**Records contained in a dataset**.
◇ ◇ ◇ ◇
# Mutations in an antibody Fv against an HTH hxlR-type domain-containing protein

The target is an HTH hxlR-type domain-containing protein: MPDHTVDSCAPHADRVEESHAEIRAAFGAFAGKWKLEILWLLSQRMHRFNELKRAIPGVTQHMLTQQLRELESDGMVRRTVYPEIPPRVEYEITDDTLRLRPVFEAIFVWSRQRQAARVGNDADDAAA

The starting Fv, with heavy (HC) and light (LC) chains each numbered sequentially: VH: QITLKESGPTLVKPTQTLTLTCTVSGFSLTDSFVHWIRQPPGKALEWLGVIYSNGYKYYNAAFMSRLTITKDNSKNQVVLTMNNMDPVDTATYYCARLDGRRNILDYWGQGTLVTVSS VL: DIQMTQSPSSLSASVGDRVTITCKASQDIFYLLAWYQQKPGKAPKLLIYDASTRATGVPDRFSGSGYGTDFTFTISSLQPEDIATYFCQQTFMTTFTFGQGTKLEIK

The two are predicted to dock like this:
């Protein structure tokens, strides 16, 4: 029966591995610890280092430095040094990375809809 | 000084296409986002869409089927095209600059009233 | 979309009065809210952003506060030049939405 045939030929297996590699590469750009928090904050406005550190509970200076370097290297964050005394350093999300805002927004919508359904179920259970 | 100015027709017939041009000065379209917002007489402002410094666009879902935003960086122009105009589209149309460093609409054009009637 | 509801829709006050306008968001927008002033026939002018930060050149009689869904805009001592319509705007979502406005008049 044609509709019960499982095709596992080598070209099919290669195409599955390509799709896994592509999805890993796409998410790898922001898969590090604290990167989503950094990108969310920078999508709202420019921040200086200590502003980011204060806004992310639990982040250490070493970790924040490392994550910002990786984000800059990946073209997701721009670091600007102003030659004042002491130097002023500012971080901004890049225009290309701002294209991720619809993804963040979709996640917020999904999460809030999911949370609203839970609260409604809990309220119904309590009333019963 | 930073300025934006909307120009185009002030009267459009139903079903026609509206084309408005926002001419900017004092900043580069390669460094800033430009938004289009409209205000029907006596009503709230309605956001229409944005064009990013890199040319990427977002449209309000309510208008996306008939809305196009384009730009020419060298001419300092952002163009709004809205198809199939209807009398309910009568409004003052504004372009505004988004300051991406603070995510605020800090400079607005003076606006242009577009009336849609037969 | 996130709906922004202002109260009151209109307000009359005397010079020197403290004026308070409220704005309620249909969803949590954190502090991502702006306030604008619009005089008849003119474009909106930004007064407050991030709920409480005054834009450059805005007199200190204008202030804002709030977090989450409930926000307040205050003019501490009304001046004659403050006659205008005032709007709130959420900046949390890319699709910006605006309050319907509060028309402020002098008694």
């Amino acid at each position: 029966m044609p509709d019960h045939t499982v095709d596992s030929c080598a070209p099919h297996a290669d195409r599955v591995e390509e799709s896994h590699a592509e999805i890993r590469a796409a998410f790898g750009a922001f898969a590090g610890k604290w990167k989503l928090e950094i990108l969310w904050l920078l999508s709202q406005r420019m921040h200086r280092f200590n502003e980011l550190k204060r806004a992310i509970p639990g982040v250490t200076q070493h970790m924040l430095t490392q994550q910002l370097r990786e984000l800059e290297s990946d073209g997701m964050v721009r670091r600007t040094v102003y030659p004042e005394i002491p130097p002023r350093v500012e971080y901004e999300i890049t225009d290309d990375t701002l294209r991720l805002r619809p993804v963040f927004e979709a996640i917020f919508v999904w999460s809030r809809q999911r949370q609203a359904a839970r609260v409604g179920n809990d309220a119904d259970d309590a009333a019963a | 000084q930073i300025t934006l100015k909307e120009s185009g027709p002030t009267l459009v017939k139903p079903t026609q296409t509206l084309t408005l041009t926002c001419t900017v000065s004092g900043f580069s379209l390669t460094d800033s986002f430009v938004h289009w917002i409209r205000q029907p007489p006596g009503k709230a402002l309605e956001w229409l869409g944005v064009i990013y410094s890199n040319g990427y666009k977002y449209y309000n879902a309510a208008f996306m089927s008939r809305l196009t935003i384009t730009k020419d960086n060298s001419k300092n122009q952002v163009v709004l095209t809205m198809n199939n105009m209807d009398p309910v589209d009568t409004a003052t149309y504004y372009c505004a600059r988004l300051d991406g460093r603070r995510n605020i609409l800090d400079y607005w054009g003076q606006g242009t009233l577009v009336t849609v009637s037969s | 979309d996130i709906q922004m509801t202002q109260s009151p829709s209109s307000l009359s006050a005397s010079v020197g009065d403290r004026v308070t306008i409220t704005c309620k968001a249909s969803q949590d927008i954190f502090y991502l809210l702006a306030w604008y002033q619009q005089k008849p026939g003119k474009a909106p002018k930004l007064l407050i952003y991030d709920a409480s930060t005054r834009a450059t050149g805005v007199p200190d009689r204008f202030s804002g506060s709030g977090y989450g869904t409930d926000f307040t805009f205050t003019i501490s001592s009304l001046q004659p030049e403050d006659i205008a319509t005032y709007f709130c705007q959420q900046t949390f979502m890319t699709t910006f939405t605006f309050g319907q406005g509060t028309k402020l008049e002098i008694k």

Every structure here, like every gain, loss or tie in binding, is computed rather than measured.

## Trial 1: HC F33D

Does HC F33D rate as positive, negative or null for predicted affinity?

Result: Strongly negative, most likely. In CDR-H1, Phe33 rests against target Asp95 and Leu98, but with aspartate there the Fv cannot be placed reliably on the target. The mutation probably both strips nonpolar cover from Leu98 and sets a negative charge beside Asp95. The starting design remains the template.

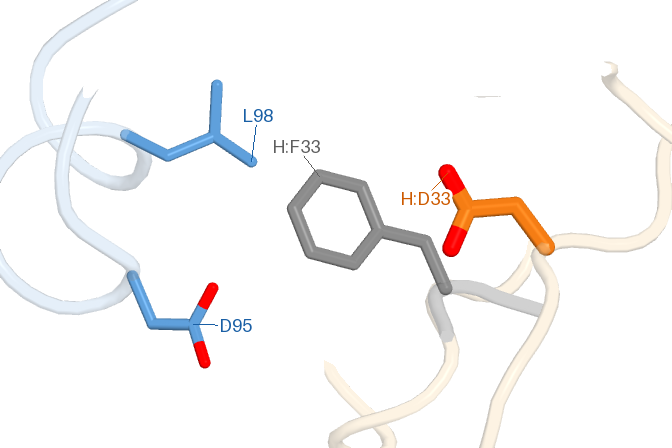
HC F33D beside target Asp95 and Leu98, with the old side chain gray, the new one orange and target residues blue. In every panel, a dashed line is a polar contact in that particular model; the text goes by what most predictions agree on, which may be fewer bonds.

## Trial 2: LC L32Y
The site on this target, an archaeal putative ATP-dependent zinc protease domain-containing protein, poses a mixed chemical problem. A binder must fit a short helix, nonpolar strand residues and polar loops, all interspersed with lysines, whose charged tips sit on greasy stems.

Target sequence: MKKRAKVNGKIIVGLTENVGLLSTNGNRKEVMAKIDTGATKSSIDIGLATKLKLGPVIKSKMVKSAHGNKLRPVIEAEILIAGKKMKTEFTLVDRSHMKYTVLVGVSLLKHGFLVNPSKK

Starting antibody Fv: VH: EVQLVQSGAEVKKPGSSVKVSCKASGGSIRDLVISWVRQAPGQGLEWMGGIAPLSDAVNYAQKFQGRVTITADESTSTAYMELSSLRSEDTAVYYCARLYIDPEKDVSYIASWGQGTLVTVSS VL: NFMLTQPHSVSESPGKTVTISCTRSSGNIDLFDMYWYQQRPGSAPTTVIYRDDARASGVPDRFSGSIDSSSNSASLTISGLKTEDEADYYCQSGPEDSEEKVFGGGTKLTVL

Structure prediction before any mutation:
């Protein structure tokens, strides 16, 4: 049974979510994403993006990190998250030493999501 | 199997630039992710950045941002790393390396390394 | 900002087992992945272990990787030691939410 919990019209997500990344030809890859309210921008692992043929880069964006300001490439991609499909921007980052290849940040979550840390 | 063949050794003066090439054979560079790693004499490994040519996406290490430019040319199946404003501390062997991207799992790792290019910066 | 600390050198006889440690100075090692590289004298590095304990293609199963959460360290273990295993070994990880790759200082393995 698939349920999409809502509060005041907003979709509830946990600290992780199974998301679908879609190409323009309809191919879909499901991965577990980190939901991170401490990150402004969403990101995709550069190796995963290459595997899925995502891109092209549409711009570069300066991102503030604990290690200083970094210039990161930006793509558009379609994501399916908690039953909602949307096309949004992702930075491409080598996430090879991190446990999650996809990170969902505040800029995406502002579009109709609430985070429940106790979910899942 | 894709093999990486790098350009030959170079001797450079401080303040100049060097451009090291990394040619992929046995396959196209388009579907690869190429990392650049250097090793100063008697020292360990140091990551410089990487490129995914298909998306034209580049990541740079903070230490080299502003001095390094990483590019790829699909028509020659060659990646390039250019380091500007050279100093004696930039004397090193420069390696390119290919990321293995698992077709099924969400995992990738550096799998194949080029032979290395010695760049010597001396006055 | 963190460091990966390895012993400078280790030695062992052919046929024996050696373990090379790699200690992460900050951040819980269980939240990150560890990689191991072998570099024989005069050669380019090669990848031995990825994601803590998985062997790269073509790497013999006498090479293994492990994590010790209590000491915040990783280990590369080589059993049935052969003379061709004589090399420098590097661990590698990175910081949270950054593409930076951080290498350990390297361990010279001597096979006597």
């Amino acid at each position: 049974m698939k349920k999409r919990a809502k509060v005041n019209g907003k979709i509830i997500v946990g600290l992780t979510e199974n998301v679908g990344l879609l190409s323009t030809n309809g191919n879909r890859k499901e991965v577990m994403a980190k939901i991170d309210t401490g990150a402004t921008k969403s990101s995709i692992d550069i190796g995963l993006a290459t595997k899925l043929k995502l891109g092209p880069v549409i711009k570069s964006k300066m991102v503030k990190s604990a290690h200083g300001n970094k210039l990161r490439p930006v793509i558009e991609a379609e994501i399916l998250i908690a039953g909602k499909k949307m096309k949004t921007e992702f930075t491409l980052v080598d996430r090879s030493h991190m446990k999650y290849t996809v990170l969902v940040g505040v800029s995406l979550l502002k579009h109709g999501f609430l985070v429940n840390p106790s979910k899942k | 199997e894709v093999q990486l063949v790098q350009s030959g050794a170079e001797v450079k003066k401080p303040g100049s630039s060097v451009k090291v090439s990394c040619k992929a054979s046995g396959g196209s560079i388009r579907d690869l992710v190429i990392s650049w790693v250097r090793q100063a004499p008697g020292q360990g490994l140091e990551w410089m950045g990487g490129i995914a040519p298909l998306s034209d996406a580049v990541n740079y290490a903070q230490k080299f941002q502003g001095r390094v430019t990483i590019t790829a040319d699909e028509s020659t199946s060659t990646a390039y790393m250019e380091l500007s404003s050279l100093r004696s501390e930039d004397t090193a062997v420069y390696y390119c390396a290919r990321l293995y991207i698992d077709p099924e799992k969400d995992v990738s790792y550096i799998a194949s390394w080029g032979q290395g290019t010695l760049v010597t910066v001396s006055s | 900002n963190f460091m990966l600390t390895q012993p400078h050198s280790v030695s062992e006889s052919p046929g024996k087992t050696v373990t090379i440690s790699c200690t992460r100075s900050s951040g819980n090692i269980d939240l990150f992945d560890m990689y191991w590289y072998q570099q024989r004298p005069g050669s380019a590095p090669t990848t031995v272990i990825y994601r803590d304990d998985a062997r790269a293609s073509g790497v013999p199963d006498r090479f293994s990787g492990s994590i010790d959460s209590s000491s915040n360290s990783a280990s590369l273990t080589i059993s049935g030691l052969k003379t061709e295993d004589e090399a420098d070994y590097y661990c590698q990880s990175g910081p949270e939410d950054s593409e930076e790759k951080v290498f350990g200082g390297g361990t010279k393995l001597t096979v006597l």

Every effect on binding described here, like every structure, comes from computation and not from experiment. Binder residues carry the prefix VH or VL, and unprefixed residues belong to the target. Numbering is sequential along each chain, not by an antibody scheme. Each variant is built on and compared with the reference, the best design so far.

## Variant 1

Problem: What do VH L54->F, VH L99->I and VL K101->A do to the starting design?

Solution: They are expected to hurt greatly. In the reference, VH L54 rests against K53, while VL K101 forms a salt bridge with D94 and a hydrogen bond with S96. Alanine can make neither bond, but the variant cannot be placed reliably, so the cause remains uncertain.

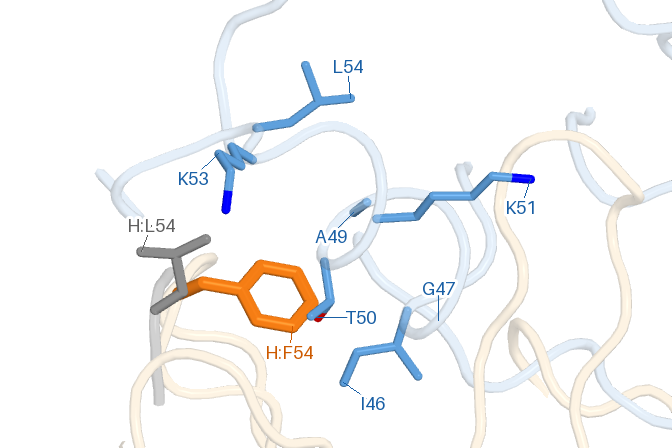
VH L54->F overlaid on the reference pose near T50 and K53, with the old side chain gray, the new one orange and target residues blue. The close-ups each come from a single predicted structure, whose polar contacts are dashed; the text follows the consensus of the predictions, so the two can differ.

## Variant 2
◇ ◇ ◇ ◇
**ABOUT THIS EXERCISE**.
Your answer should be exactly the lines of the data above, from the first through the line containing "The starting Fv, with".

**WRITTEN RESPONSE**.
# Mutations in an antibody Fv against an HTH hxlR-type domain-containing protein

The target is an HTH hxlR-type domain-containing protein: MPDHTVDSCAPHADRVEESHAEIRAAFGAFAGKWKLEILWLLSQRMHRFNELKRAIPGVTQHMLTQQLRELESDGMVRRTVYPEIPPRVEYEITDDTLRLRPVFEAIFVWSRQRQAARVGNDADDAAA

The starting Fv, with heavy (HC) and light (LC) chains each numbered sequentially: VH: QITLKESGPTLVKPTQTLTLTCTVSGFSLTDSFVHWIRQPPGKALEWLGVIYSNGYKYYNAAFMSRLTITKDNSKNQVVLTMNNMDPVDTATYYCARLDGRRNILDYWGQGTLVTVSS VL: DIQMTQSPSSLSASVGDRVTITCKASQDIFYLLAWYQQKPGKAPKLLIYDASTRATGVPDRFSGSGYGTDFTFTISSLQPEDIATYFCQQTFMTTFTFGQGTKLEIK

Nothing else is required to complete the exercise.